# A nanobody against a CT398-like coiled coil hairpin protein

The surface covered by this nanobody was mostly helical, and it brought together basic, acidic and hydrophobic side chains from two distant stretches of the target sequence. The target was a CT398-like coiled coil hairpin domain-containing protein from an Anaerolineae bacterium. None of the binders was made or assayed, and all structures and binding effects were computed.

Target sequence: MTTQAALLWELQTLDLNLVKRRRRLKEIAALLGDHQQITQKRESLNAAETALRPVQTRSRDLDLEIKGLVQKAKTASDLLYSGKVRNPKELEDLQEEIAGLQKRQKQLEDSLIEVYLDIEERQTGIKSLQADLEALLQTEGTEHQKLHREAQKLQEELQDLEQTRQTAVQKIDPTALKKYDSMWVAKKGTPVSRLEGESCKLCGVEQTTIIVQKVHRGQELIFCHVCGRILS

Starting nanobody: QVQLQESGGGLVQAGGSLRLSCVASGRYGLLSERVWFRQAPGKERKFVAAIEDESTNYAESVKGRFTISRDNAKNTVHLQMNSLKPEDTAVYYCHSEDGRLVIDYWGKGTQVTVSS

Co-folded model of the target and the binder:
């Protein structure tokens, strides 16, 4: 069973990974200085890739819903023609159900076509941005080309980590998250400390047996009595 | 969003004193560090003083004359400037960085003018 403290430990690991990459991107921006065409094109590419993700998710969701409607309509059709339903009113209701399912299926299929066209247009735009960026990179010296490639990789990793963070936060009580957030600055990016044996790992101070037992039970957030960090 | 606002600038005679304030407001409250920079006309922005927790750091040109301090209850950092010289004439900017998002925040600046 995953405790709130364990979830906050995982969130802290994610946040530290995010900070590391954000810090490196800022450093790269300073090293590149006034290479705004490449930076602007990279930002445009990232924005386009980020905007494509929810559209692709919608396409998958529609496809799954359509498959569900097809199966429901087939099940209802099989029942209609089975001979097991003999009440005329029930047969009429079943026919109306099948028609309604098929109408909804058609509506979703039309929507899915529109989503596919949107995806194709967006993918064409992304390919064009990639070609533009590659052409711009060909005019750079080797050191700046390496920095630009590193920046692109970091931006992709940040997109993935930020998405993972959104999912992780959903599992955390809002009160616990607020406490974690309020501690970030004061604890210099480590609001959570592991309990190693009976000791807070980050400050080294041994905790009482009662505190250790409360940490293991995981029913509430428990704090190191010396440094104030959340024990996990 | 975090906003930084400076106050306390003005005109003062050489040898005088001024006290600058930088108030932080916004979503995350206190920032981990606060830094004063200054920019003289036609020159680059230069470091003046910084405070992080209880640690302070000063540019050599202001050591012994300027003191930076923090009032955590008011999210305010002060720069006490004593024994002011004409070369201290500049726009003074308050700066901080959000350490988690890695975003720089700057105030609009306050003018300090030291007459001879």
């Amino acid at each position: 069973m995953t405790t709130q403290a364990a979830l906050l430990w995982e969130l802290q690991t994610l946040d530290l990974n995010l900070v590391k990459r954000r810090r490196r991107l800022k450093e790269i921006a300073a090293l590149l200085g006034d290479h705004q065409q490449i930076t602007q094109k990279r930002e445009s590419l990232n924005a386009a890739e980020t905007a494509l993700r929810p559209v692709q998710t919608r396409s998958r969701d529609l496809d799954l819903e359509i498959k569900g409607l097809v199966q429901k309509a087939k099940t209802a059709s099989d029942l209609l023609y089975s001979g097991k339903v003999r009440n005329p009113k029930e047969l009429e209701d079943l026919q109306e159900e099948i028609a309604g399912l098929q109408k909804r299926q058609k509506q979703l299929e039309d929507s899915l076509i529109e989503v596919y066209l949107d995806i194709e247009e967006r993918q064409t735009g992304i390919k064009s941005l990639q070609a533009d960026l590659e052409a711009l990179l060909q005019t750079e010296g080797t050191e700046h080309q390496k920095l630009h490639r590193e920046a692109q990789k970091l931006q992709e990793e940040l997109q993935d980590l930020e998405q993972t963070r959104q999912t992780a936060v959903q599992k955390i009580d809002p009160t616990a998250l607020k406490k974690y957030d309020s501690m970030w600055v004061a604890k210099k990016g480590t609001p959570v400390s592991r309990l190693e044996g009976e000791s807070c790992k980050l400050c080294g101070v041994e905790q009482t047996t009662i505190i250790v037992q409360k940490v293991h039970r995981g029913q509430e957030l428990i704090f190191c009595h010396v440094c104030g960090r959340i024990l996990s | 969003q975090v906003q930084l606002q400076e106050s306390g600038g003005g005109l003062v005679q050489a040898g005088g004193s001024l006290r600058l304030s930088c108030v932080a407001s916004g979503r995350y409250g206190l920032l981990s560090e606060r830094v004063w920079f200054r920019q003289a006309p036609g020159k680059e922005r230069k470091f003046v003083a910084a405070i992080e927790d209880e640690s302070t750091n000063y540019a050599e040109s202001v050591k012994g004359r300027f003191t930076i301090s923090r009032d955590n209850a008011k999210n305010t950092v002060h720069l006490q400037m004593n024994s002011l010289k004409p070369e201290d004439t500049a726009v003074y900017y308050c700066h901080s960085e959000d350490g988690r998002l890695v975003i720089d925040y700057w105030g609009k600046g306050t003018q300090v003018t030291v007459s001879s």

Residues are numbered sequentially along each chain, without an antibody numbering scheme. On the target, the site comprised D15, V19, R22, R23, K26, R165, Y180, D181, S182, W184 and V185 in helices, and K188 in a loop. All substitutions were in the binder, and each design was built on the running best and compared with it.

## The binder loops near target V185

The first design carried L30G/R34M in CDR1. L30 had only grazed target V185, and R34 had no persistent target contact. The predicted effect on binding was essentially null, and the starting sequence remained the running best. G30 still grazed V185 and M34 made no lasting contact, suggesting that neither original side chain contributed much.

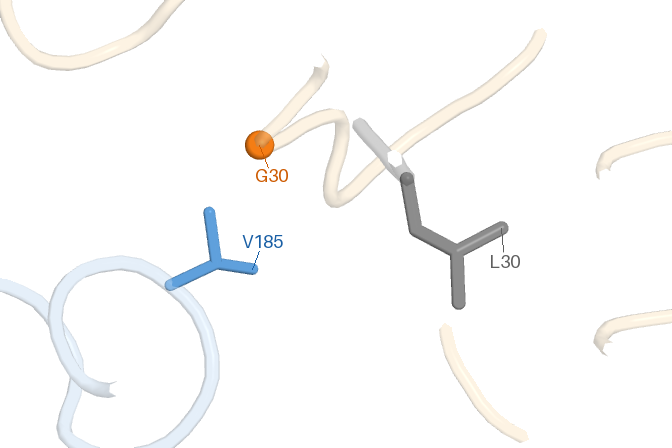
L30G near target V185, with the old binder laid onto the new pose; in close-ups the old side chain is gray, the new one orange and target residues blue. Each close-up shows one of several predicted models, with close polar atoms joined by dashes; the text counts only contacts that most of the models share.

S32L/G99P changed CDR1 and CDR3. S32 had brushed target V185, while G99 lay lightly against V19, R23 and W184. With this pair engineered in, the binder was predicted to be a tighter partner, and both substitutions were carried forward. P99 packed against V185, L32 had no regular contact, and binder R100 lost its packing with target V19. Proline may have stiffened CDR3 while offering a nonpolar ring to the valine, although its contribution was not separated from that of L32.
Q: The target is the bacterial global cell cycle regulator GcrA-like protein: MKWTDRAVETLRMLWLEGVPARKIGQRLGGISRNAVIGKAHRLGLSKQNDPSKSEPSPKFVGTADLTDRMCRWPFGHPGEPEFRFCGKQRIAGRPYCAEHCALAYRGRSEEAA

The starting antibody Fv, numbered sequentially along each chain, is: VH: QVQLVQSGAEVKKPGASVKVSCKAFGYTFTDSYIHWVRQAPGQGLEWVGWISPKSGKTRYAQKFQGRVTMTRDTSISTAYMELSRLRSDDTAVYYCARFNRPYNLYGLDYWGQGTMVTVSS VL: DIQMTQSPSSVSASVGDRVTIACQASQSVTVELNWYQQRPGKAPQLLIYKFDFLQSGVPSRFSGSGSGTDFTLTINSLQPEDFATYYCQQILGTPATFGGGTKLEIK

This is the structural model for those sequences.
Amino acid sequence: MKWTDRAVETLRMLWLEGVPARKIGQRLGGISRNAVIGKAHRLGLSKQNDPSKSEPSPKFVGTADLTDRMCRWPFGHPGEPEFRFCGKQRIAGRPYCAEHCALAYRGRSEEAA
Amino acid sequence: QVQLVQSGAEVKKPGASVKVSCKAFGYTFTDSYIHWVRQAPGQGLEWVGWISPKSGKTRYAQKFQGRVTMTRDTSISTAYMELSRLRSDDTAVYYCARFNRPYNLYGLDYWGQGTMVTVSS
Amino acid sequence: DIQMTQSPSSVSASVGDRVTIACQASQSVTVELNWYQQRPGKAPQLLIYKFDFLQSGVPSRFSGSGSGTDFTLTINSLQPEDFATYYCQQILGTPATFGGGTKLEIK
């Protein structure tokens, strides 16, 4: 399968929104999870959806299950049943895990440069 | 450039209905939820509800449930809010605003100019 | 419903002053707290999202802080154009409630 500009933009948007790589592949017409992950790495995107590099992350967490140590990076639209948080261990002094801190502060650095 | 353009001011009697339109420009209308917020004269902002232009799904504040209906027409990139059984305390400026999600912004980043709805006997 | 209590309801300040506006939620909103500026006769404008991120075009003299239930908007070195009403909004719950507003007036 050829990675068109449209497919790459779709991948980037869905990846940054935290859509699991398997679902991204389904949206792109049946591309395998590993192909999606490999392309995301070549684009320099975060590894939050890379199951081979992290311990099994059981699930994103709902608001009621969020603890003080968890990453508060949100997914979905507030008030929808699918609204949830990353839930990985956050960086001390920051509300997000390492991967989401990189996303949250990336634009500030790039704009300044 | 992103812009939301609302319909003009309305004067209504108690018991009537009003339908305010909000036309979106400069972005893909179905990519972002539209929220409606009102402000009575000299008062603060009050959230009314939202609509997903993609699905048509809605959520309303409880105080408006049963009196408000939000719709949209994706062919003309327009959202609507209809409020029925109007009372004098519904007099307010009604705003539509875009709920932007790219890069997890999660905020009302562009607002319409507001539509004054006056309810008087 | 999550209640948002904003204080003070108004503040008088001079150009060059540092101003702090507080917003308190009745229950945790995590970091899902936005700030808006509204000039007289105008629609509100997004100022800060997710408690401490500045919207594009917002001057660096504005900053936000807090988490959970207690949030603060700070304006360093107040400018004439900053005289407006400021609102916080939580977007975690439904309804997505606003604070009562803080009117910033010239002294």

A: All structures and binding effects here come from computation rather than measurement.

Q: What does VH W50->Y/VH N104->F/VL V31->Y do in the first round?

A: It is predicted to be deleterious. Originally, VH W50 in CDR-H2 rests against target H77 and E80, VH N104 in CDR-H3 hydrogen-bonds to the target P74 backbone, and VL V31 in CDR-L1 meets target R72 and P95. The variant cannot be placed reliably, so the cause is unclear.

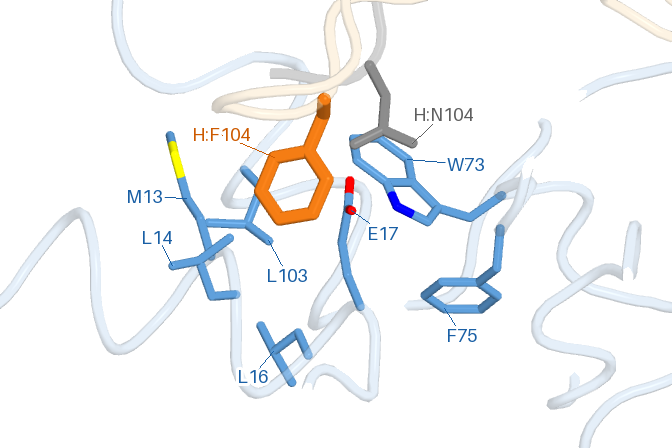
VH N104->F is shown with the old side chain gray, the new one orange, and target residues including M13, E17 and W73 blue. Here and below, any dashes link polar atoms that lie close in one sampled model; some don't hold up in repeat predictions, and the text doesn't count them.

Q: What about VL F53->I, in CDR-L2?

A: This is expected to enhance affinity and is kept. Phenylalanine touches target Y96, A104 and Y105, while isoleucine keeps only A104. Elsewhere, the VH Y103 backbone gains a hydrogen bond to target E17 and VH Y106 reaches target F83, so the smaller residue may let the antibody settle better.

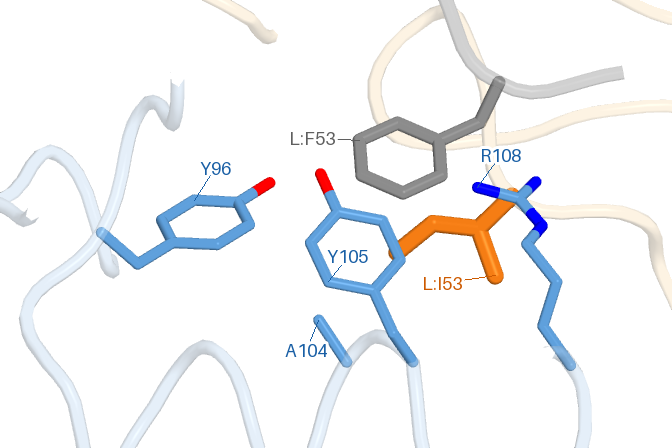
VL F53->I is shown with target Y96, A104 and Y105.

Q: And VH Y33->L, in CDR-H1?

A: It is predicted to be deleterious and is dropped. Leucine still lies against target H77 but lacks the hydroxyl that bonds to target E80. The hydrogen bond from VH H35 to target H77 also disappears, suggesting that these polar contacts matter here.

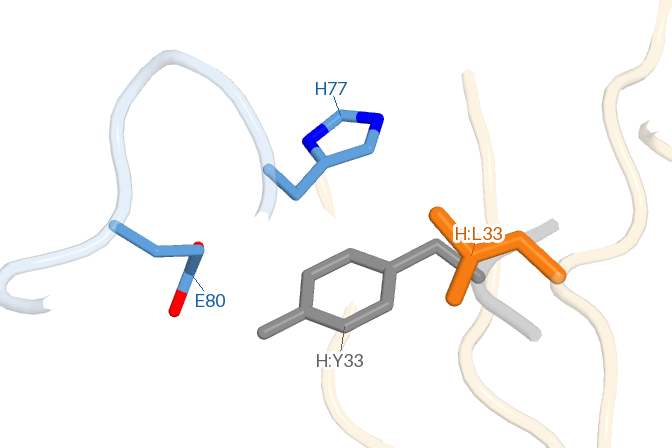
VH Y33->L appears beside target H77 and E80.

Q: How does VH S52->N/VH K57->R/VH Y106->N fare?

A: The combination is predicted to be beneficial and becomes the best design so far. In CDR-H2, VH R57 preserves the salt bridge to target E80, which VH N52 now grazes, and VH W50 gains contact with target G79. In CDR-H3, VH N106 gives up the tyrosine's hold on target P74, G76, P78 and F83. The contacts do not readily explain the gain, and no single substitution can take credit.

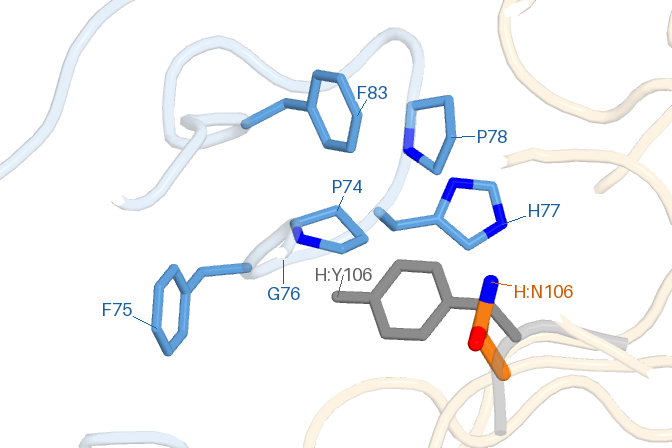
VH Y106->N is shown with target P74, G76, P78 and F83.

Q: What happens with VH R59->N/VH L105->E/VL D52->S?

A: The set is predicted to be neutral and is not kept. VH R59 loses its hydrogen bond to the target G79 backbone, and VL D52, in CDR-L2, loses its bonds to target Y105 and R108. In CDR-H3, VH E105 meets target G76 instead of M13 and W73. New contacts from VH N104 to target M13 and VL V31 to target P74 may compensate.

## What the task requires
I need every line from the material that contains the word "near".

## Result of this task
## The binder loops near target V185
L30G near target V185, with the old binder laid onto the new pose; in close-ups the old side chain is gray, the new one orange and target residues blue. Each close-up shows one of several predicted models, with close polar atoms joined by dashes; the text counts only contacts that most of the models share.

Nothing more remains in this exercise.